Total UK ad -spend for 2021 has been revised upwards to £29.7bn by AA/WARC, up from the industry body’s previous estimate for the year of £29.3bn.
The record total for UK ad-spend was also a record increase, up 26.4% year on year. The bounceback from pandemic-hit 2020 is set to continue next year, with predicted year-on-year growth of 8.5% to £32.2bn.
Search, which is dominated by Google, grew by 19.7% in Q3 2021. The performance of other media segments are outlined in the graph below:
Ad-spend growth is forecast to slow substantially in 2022, with Google expected to outgrow most other segments this year. Magazines and regional newsbrands are forecast to lose advertising revenue this year, compared with 2021.
Search advertising is forecast to grow by 11.1% in 2022, with the performance of other industry segments outlined in the chart below:
Advertising Association chief executive Stephen Woodford said: “UK advertising has seen a remarkable recovery from the coronavirus pandemic, racing ahead of key international markets with spend expected to cross the threshold of £30bn this year.
“A strong advertising market is a key indicator of the UK economy’s growth, with every £1 spent on advertising generating £6 of GDP.
“The latest AA/WARC report brings welcome news not just for our industry but for the wider economy, as advertising investment is a key lever for businesses to capture new markets and drive their recovery.”

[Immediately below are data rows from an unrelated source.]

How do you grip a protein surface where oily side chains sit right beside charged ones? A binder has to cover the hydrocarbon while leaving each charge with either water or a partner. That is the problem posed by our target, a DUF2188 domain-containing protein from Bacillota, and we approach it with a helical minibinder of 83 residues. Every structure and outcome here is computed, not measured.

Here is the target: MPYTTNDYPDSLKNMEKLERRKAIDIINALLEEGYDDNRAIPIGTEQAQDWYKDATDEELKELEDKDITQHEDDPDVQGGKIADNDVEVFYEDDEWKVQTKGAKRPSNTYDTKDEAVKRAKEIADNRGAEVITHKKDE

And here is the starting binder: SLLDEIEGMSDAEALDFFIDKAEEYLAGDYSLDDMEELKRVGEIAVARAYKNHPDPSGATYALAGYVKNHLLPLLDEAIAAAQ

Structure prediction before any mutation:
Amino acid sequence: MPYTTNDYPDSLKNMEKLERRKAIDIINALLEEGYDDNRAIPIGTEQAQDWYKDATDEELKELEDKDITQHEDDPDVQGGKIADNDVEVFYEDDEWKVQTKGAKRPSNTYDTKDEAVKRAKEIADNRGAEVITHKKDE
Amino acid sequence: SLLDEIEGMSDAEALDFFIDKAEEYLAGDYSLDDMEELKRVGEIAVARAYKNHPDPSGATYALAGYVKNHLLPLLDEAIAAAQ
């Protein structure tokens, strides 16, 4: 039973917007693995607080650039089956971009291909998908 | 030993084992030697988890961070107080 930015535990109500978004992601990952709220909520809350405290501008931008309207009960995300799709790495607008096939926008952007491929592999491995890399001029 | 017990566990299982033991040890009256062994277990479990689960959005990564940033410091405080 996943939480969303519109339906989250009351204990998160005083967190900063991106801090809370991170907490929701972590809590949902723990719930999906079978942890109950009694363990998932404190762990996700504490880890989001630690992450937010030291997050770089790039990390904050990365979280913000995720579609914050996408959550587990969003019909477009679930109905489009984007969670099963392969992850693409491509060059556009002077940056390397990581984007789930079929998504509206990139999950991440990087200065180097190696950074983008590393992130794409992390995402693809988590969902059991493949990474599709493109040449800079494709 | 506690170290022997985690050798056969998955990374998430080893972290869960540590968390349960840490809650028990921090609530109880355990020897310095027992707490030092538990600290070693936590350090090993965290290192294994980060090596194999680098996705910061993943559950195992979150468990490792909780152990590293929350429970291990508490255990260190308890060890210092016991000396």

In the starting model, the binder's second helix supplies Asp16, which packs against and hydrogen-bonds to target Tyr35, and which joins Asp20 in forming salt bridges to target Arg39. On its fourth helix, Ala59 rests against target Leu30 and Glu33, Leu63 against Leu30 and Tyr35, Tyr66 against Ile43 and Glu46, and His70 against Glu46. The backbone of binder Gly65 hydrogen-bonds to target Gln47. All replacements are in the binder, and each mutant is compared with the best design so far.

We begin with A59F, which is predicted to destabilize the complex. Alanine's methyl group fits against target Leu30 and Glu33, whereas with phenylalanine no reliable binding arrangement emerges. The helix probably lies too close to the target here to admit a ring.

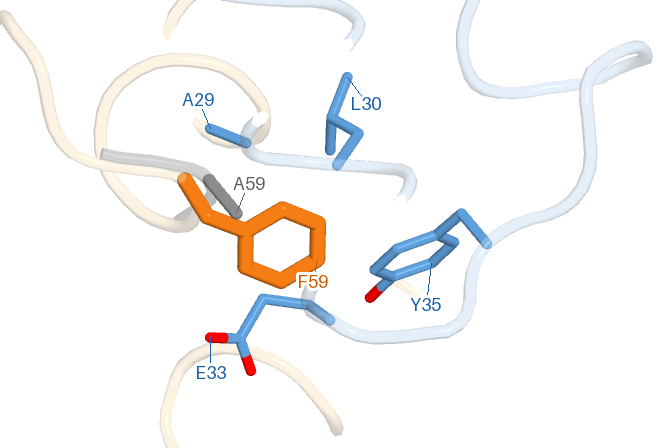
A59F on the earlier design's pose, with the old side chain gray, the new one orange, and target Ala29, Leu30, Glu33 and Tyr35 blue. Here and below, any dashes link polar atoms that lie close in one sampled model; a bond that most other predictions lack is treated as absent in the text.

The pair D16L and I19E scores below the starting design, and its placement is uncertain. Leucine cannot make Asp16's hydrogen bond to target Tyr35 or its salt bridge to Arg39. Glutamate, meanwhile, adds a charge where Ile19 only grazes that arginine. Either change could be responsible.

WARC says the UK’s ad-spend bounce-back in 2021 was the largest across any major international ad market – including the USA, France and China – 12 percentage points ahead of the global average.
James McDonald, WARC’s director of data, intelligence and forecasting, said: “The latest verified data support our previous estimation that 2021 was the strongest year for the UK’s advertising market since monitoring began.

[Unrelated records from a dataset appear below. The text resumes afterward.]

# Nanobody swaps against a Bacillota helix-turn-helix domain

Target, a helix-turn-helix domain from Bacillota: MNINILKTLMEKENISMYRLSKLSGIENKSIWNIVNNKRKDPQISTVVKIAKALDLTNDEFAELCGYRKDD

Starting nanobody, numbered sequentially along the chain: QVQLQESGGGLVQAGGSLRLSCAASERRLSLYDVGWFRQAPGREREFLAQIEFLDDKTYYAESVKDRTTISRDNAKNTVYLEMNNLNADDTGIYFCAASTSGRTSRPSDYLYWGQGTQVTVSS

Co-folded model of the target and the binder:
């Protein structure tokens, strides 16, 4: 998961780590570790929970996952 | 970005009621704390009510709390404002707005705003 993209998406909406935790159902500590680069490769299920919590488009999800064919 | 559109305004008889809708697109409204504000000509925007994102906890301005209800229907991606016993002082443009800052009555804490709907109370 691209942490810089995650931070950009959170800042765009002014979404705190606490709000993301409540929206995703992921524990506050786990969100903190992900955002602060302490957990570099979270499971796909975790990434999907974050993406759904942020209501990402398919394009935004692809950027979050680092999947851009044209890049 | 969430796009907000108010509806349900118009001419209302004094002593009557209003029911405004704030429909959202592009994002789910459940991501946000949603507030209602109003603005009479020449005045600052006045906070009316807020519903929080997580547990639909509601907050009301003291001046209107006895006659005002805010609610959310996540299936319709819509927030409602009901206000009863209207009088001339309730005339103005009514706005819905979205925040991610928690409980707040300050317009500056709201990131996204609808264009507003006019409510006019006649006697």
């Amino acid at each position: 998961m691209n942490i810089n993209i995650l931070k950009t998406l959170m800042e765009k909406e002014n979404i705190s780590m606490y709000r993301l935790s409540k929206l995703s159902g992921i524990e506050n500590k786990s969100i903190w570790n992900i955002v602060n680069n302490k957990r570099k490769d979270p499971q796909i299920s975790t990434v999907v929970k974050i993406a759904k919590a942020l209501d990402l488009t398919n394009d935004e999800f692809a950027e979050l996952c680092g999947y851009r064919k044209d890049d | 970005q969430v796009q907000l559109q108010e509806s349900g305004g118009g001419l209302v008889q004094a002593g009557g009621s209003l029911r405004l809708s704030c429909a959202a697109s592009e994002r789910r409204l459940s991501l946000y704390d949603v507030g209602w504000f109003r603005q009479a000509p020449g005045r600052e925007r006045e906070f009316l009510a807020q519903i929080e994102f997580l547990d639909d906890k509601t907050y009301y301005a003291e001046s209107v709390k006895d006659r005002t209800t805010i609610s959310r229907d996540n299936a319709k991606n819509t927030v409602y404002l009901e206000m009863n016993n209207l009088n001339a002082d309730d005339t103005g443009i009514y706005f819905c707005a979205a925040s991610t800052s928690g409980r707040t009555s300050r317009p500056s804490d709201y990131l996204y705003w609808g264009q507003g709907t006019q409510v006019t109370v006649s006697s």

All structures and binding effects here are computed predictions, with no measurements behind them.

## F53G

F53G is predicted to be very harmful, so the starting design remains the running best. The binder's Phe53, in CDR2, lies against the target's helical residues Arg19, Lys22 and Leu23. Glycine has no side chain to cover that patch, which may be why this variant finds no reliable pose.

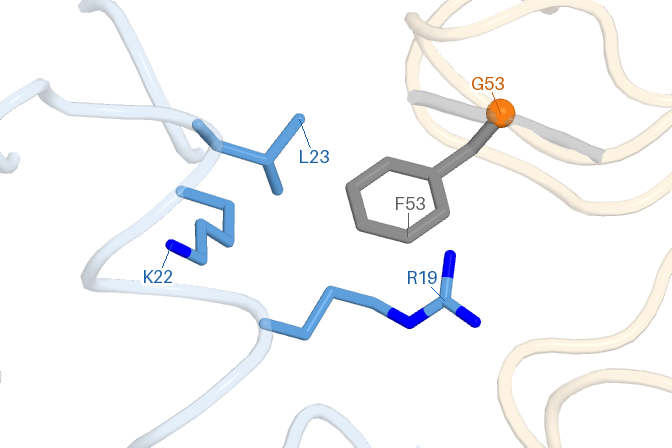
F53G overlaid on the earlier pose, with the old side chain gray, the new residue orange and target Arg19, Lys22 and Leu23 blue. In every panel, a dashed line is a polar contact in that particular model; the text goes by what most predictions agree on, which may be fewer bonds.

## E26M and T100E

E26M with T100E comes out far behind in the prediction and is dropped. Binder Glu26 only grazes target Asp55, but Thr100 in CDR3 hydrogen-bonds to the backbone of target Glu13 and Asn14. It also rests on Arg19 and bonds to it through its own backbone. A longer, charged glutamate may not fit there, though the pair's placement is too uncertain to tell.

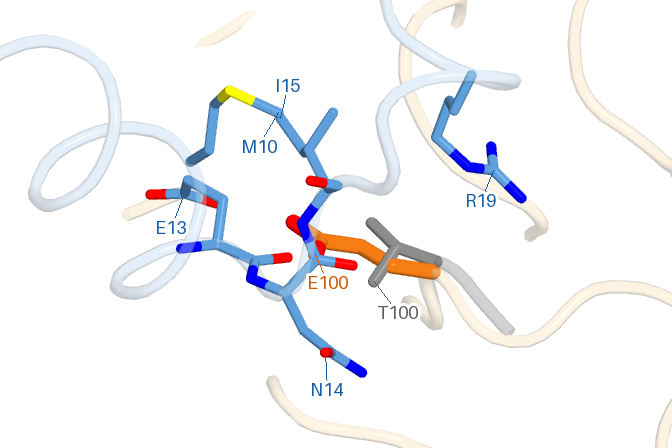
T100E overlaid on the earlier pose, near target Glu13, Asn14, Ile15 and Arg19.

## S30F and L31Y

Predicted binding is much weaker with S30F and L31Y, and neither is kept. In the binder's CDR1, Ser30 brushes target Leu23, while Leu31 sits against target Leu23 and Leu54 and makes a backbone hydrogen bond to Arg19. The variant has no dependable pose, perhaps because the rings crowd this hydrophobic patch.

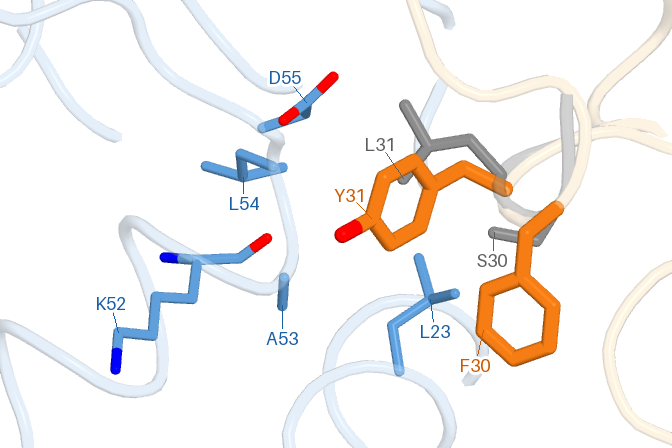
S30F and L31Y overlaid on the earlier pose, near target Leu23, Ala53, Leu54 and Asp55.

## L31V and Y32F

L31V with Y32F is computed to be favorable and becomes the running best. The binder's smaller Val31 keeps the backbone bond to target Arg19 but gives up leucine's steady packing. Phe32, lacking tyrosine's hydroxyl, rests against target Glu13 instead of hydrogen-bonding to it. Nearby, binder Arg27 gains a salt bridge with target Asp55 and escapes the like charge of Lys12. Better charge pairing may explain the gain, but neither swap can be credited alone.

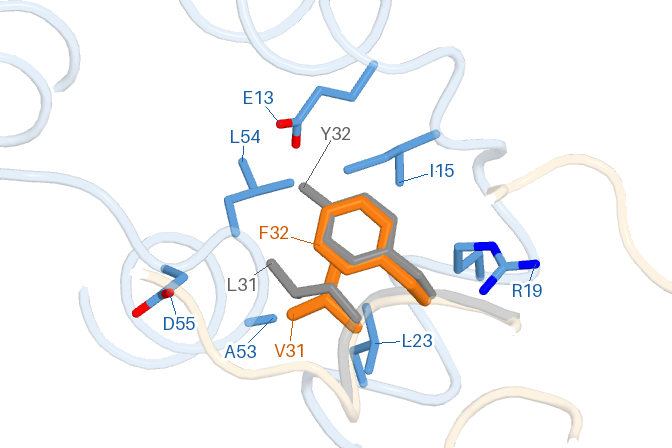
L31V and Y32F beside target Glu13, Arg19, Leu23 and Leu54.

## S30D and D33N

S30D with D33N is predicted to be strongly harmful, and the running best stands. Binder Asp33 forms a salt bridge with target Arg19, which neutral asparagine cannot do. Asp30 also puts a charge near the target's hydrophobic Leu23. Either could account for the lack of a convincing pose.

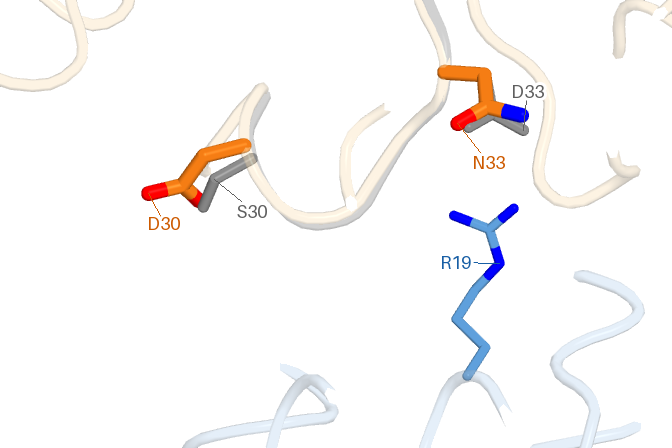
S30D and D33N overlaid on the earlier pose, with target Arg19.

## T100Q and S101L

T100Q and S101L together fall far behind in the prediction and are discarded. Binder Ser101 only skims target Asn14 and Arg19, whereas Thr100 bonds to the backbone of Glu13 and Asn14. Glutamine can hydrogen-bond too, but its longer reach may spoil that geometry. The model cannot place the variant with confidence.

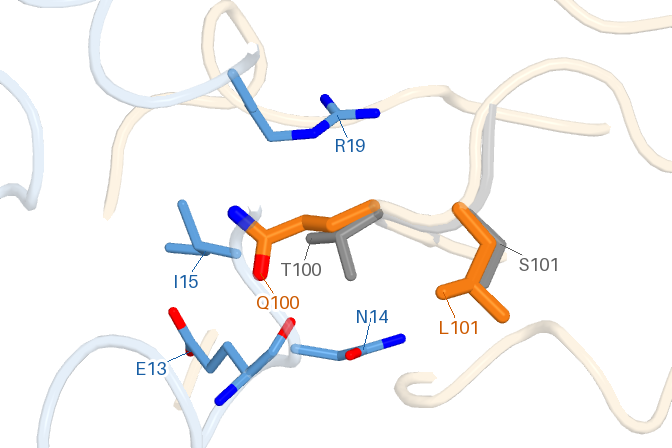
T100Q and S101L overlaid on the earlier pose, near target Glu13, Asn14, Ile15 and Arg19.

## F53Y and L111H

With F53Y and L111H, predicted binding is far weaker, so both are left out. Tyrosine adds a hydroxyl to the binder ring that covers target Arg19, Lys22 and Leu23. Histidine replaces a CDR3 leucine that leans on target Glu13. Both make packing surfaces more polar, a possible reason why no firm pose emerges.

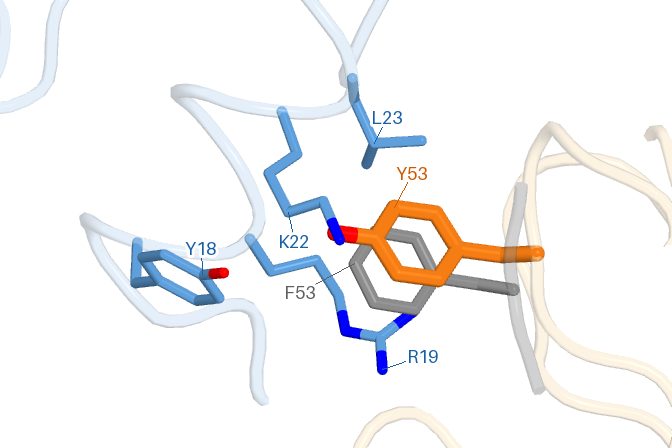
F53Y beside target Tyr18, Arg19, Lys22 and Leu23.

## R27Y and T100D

“Encouragingly this momentum appears to have sustained into the new year, with the impact of the Omicron variant on advertising trade appearing to be reasonably muted across the majority of sectors.
“While inflation is set to act as a headwind on both the consumer and media buyers alike in the coming months, we have little reason to believe that the UK’s ad market won't achieve growth of 8.5% this year – well ahead of the average recorded during the decade preceding the outbreak."